While this simple offering does not in any way ease the suffering of those who’ve lost and are losing so much as a result of the virus, it reminds me that that I’m not bereft. That at this moment, I have everything I need and therefore the opportunity to offer it.
Words matter, and also what we do with them.
“Truth, in things, is their reality,” Thomas Merton said in No Man Is an Island. “In our minds, it is the conformity of our understanding with the things known. In our words, it is the conformity of our words to what we think. In our conduct, it is the conformity of our acts to what we are supposed to be.” I would humbly change that last line to read, “It’s the conformity of our acts to what we truly are.”
On one hand, we’re highly susceptible, perhaps more than a little frightened, utterly ordinary human beings. On the other, we’re resilient, inventive, courageous buddhas. I think of the millions of doctors and nurses and health aid workers and scientists and researchers giving all the hours of their days to fight the virus. The women who are sewing masks by the thousands to offer the gift of protection. The volunteers at testing stations. The people stocking shelves, delivering packages, making food for health workers, for children, for the elderly. These are the people on the front lines, but behind whom there’s legions more. Professors, school teachers, ballet instructors, therapists, journalists, artists—all working remotely. Priests, ministers, imams and rabbis leading communities virtually. Parents parenting their children intimately, constantly. In short, we’re all going about the business of living and finding new ways to do it in a world that’s changing so quickly. Having lost the ground under our feet, we turn toward one another to be each other’s ground. Buddhist or not, this is the wisdom of the Buddha Treasure. The clarity of the Dharma Treasure. The harmony of the Sangha Treasure. This is “sheltering in place,” where place is everywhere.

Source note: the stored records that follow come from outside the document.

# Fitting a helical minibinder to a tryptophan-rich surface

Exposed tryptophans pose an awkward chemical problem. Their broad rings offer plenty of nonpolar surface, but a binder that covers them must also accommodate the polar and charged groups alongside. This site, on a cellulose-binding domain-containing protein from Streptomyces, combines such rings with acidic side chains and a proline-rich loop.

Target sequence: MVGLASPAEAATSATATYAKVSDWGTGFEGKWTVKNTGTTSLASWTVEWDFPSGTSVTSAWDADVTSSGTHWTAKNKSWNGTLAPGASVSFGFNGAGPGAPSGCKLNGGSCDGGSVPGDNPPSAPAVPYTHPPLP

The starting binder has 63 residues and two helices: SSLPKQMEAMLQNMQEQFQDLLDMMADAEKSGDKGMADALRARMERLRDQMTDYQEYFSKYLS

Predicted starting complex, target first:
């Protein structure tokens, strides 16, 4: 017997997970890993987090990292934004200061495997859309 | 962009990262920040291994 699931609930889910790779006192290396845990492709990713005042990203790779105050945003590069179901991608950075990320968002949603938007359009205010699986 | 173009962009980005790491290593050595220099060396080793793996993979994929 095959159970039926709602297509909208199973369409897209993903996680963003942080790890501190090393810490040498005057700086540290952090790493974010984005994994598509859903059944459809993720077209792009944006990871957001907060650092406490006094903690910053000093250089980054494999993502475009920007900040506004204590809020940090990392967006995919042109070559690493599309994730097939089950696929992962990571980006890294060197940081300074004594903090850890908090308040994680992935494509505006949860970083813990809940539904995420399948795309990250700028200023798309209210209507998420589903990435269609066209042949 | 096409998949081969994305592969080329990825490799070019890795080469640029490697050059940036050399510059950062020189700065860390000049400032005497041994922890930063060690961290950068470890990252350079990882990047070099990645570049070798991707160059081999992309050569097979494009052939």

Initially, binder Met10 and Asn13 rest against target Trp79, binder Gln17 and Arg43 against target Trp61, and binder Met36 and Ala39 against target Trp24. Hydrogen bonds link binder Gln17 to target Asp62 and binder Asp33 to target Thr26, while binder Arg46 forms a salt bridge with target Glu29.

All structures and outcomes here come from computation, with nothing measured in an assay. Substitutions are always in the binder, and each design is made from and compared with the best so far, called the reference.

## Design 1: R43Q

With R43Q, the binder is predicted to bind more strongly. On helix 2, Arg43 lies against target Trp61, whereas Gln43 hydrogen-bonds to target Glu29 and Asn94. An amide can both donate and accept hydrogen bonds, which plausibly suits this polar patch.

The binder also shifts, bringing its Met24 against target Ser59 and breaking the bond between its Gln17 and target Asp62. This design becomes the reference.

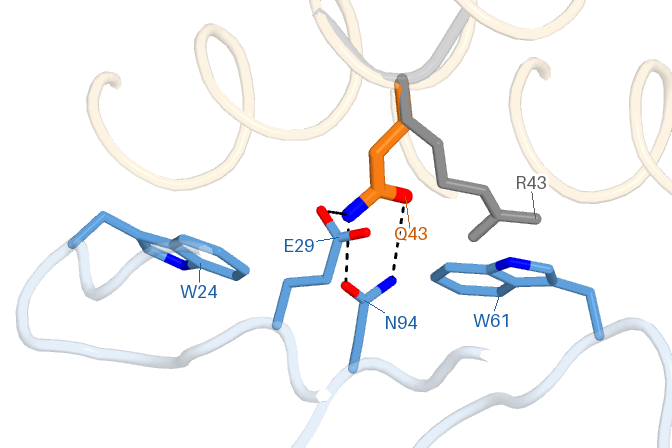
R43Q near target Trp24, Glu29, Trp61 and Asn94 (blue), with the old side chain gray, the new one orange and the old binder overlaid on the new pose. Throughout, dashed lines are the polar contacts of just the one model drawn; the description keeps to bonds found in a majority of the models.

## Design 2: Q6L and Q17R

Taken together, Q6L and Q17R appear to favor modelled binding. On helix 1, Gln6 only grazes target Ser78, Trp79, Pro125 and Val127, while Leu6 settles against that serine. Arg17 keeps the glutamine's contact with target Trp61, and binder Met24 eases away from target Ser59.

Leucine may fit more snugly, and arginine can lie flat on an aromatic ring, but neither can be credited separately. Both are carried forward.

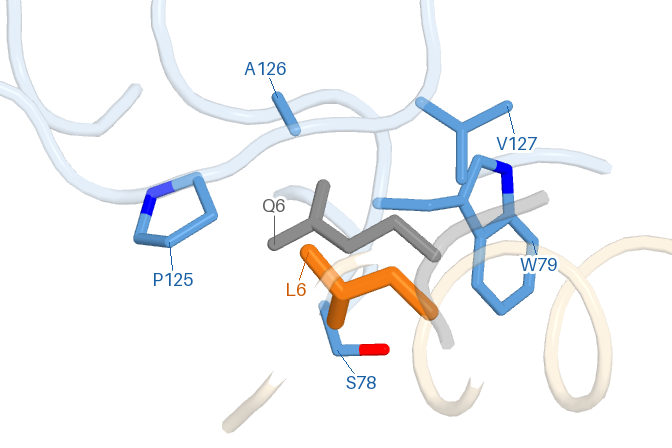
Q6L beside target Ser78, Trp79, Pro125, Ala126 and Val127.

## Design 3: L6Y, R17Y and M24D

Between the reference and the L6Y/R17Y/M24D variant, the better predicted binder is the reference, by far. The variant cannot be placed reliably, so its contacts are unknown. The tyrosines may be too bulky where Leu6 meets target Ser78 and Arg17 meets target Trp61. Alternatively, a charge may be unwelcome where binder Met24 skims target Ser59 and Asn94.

No one would have wished for this pandemic. No one would argue it’s a “gift” we could all do without. Yet, being faced with a reality we cannot deny, we have the opportunity to see that the groundlessness it has made so stark is in fact the way things always are. From a Buddhist perspective, change and disruption are a given, although here they’re magnified to a degree that’s impossible to ignore—which makes it that much more pressing to also find refuge within. I think this is what Daido Roshi meant when he said there are no safety nets. The Buddha doesn’t catch us. Our teacher doesn’t catch us. We catch ourselves. That too, is sheltering in place, where place is here and now. And because on occasion we do miss, we also catch each other.
When my friend Ann was bedridden and months away from death, I stopped by again for a visit. I hadn’t seen her in a couple of weeks and was shocked at how delicate she seemed.

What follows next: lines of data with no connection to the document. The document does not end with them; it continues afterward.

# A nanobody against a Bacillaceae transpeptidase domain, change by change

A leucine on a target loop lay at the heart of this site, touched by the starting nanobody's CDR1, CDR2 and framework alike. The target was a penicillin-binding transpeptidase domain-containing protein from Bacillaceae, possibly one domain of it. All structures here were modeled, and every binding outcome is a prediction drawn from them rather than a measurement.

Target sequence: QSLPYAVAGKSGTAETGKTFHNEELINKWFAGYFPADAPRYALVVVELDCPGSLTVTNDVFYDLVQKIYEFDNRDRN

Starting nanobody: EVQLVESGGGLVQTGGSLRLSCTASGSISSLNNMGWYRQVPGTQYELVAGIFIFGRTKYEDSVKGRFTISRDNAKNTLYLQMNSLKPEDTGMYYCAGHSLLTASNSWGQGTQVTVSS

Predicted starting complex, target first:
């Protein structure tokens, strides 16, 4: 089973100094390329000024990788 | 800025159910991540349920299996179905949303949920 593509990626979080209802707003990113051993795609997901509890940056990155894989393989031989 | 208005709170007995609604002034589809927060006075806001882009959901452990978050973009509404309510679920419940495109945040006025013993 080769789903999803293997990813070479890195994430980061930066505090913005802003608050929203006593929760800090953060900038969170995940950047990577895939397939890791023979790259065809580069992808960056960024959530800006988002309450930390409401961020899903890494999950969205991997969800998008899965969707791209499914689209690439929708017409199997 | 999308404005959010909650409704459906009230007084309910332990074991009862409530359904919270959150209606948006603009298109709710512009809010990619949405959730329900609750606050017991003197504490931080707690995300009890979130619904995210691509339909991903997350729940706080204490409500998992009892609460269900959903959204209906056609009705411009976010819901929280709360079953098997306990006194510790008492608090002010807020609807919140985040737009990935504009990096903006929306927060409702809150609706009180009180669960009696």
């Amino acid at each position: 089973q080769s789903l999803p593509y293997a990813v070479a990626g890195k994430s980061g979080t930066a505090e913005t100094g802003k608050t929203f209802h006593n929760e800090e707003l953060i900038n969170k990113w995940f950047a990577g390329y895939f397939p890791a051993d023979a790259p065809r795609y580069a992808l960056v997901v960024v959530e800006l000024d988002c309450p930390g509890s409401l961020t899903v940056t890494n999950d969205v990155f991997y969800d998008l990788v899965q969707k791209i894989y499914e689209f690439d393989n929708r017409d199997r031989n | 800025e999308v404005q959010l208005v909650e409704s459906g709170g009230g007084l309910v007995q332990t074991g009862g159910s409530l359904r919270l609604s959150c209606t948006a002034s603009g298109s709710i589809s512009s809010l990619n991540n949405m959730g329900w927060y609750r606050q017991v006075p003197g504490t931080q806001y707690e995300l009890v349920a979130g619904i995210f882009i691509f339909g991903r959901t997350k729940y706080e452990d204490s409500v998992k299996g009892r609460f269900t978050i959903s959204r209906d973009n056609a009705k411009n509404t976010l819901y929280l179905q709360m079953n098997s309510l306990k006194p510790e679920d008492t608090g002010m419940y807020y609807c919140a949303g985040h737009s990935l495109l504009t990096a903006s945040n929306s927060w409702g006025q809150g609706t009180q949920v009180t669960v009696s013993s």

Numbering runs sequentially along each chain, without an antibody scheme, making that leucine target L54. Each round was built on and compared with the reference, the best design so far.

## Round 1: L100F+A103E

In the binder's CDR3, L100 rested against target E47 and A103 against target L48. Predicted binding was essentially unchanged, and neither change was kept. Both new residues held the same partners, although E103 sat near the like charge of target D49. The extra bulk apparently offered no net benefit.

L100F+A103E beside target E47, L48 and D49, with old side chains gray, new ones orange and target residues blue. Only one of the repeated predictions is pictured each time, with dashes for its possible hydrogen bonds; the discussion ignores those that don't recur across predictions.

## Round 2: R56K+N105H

I entered the room quietly, and approaching her bed, leaned forward to hug her.
“Aggggghh, aaaghhhh, aggggh!” Ann croaked. “You’re stepping on my oxygen line!”
I jumped back as if electrocuted and an instant later heard her laughter. “I’m joking,” she said, and opened her arms wide.

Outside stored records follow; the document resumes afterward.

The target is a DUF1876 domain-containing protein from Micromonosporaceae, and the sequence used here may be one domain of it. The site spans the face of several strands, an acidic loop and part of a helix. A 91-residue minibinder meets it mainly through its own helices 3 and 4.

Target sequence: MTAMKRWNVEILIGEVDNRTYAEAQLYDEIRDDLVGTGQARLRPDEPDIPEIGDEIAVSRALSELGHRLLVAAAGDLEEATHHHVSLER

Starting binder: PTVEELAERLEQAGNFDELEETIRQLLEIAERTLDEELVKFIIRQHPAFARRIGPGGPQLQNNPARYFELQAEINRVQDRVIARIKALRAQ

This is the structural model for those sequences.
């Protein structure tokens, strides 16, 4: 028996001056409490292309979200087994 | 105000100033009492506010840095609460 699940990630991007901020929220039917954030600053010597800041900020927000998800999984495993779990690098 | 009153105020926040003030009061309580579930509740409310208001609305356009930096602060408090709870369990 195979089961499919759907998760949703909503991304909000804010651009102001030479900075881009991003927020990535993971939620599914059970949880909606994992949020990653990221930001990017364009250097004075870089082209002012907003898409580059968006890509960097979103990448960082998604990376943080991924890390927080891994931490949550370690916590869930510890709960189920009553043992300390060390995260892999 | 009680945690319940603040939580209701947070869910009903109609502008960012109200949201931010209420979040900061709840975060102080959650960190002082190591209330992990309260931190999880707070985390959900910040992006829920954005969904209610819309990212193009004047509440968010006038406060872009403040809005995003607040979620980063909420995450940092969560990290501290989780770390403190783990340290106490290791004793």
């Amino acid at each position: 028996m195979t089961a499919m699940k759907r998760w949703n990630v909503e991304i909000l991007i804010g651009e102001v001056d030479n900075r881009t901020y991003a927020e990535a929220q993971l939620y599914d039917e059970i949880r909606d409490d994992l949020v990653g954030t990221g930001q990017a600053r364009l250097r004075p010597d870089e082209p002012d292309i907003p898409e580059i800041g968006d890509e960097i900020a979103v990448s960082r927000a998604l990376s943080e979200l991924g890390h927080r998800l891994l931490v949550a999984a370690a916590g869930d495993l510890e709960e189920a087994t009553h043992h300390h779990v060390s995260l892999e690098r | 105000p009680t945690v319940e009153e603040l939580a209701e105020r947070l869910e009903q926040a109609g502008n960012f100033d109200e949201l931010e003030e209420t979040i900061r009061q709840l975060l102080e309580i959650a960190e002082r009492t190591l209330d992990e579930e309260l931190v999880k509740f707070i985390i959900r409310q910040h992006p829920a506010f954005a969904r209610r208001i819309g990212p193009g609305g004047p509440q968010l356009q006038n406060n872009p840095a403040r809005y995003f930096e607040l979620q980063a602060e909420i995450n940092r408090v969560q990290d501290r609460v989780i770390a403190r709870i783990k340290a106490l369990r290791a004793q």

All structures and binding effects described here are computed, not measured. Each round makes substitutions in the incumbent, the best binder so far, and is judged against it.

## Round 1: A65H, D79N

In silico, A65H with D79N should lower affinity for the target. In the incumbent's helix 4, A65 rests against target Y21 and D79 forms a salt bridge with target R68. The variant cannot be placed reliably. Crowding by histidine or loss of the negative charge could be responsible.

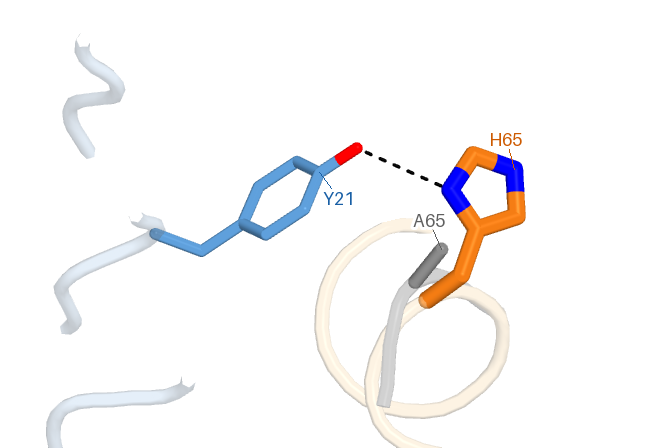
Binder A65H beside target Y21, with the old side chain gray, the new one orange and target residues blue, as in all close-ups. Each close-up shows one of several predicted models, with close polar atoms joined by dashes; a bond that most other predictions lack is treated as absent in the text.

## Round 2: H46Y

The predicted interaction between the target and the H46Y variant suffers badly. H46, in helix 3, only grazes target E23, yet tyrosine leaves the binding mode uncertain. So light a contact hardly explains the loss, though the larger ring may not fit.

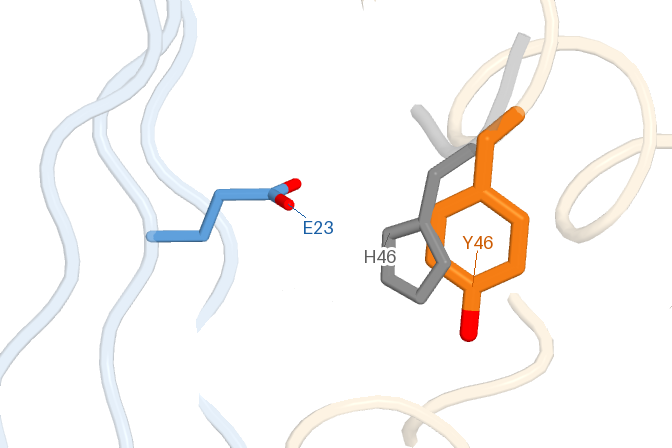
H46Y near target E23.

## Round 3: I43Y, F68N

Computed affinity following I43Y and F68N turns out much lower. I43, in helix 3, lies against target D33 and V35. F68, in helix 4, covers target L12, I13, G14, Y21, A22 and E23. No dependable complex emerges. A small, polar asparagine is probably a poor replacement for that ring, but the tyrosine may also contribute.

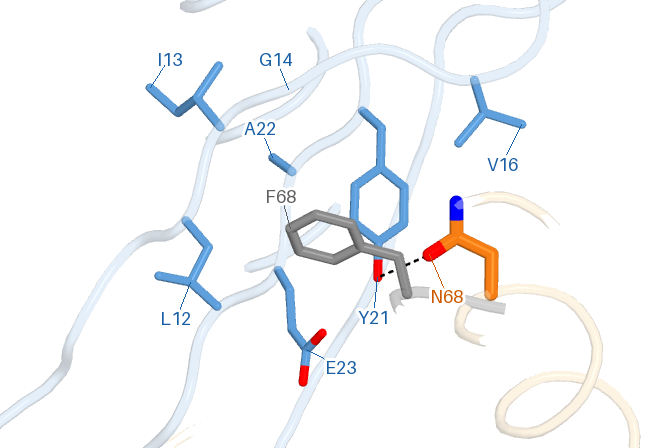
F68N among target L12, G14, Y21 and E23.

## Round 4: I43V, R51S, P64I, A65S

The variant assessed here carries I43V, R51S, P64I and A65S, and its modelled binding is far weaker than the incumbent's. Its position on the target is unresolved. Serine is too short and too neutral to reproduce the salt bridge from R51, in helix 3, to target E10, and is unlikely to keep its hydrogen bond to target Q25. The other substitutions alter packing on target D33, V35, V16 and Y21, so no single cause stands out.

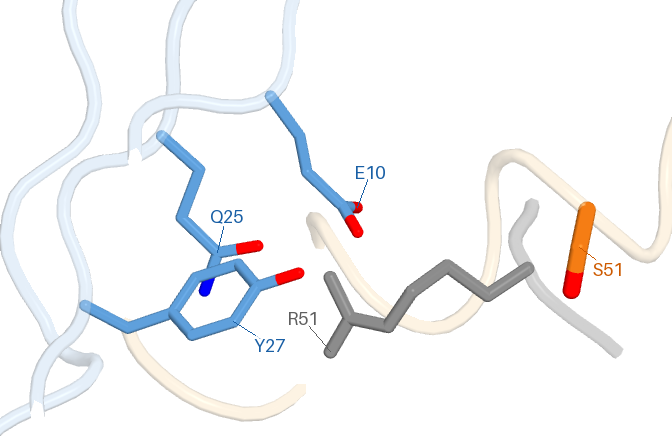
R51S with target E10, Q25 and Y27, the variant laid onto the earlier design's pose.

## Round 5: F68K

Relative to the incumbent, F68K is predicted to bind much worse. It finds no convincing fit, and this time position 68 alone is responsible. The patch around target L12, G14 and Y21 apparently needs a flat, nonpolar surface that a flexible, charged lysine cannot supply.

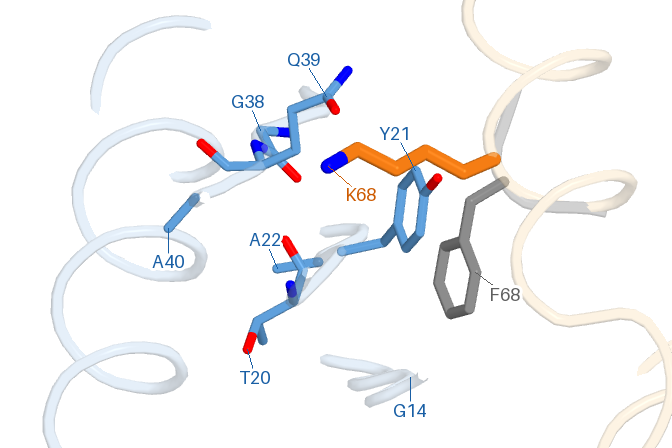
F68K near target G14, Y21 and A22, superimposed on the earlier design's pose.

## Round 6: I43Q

“Oh,” I mumbled with a weak laugh. “You scared me.” I held her lightly, hoping she couldn’t feel my heart hammering in my chest.
“I’m sorry,” she said. Then she looked at me. “This is scary, isn’t it?”
I nodded without saying anything.
“Yes, it is,” she said thoughtfully. “But you know, there’s the other too.”
“The other what?” I asked, when she didn’t explain.
“Well, you do have to wonder what happens next,” she said, and smiled. “There’s so many possibilities—which is exciting, if you think about it. At least, the scientist in me finds it exciting. Yes,” she nodded. “I’d like to see what happens next.”